High-ranking sources say that it was the Joint Chiefs of Staff who urged the judge, through then-Defense Secretary Caspar Weinberger, to ignore the plea agreement and throw the book at Pollard. The reason was their fear of thousands more Pollards inside the defense establishment. They wanted to send a message: This isn't acceptable.
Pollard is still in jail, these sources say, not because his crime merits his lengthy sentence -- it doesn't -- but because too many American Jews still haven't gotten the message. If Pollard is a hero, if spying for Israel is defensible, then all those decades of Jews protesting their loyalty to America must be a joke. That can't be.
Thus, these sources say, every time Jews rally again to call Pollard a hero, every time another Israeli leader treks to North Carolina to greet this loyal soldier of Israel, it adds a month to his sentence.

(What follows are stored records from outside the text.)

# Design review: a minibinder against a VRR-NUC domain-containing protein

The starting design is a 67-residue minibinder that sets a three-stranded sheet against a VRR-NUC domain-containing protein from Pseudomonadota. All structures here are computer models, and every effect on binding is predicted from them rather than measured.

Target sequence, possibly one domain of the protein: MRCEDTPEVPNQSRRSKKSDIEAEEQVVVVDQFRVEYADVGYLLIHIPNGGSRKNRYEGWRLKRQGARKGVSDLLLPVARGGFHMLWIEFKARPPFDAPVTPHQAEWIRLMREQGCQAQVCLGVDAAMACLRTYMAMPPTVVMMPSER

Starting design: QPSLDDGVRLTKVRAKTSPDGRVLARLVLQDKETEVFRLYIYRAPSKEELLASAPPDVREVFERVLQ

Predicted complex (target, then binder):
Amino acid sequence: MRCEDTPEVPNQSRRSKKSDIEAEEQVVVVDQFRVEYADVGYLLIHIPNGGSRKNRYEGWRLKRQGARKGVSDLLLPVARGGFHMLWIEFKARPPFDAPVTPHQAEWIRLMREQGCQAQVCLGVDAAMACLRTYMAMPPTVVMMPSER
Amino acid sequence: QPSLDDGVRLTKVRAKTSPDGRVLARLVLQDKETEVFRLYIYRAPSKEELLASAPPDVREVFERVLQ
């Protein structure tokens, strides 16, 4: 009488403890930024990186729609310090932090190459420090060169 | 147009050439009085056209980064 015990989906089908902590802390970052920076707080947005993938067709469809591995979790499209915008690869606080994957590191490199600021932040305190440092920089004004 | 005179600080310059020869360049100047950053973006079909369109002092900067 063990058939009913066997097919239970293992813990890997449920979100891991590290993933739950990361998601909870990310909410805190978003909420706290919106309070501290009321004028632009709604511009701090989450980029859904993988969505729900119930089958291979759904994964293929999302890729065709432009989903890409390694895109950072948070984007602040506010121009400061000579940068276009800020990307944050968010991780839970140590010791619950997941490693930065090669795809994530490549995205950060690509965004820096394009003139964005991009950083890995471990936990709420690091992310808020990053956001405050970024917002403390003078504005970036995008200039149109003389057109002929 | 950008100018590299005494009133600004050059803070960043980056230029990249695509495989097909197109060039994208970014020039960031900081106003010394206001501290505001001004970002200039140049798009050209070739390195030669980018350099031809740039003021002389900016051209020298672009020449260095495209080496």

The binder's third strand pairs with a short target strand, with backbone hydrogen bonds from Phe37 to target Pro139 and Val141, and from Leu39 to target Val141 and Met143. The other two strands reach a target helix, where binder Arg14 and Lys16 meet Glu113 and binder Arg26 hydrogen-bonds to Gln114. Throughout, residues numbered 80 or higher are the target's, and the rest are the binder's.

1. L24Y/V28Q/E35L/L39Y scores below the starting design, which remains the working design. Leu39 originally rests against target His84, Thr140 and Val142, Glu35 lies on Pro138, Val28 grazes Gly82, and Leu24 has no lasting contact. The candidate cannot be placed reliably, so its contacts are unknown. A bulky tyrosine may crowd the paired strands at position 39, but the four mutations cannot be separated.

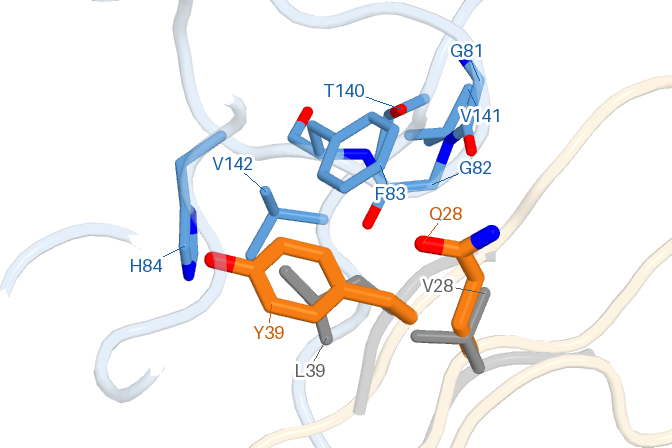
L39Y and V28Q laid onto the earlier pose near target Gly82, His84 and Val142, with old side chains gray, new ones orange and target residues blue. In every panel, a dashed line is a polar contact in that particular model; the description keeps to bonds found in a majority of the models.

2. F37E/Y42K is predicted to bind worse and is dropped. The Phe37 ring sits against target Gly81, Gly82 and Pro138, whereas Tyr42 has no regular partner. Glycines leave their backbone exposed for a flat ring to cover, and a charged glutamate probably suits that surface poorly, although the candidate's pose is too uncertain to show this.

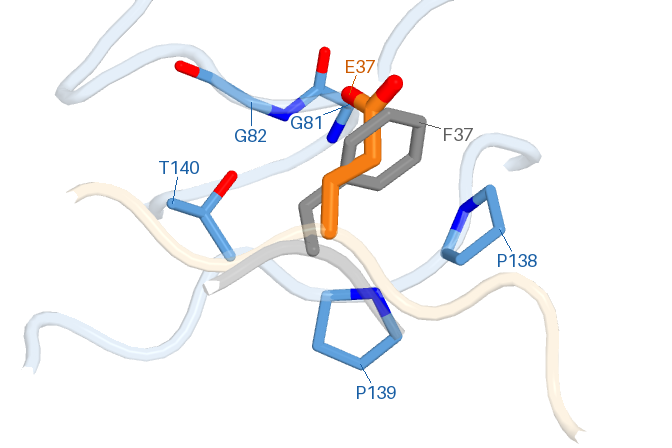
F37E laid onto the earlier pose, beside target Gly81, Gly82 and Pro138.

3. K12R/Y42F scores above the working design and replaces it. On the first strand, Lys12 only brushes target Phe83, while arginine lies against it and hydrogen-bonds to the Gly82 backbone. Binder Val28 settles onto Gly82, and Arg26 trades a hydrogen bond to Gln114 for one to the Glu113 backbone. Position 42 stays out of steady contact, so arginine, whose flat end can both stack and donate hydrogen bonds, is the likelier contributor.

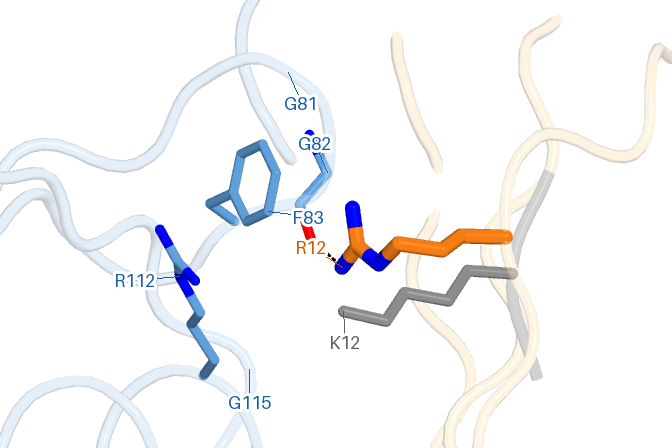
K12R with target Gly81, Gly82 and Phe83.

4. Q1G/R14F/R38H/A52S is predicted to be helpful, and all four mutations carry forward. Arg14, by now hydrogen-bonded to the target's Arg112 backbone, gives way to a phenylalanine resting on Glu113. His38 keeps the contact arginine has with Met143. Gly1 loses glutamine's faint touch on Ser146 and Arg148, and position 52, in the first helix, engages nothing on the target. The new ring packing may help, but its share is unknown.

Let's be clear: Pollard should not be in jail anymore. He's arguably done more time already than spies whose crimes were greater. And there's a strong case to be made that American Jewry should demand his release.
But not because he was working for our team. He was not. If the Jewish community should speak up for Pollard, it's for the same reason the community should speak up for Amy Grossberg: because the punishment is supposed to fit the crime.
J.J. Goldberg is the author of "Jewish Power: Inside the Amercan Jewish Establishment." He writes from regularly for The Jewish Journal.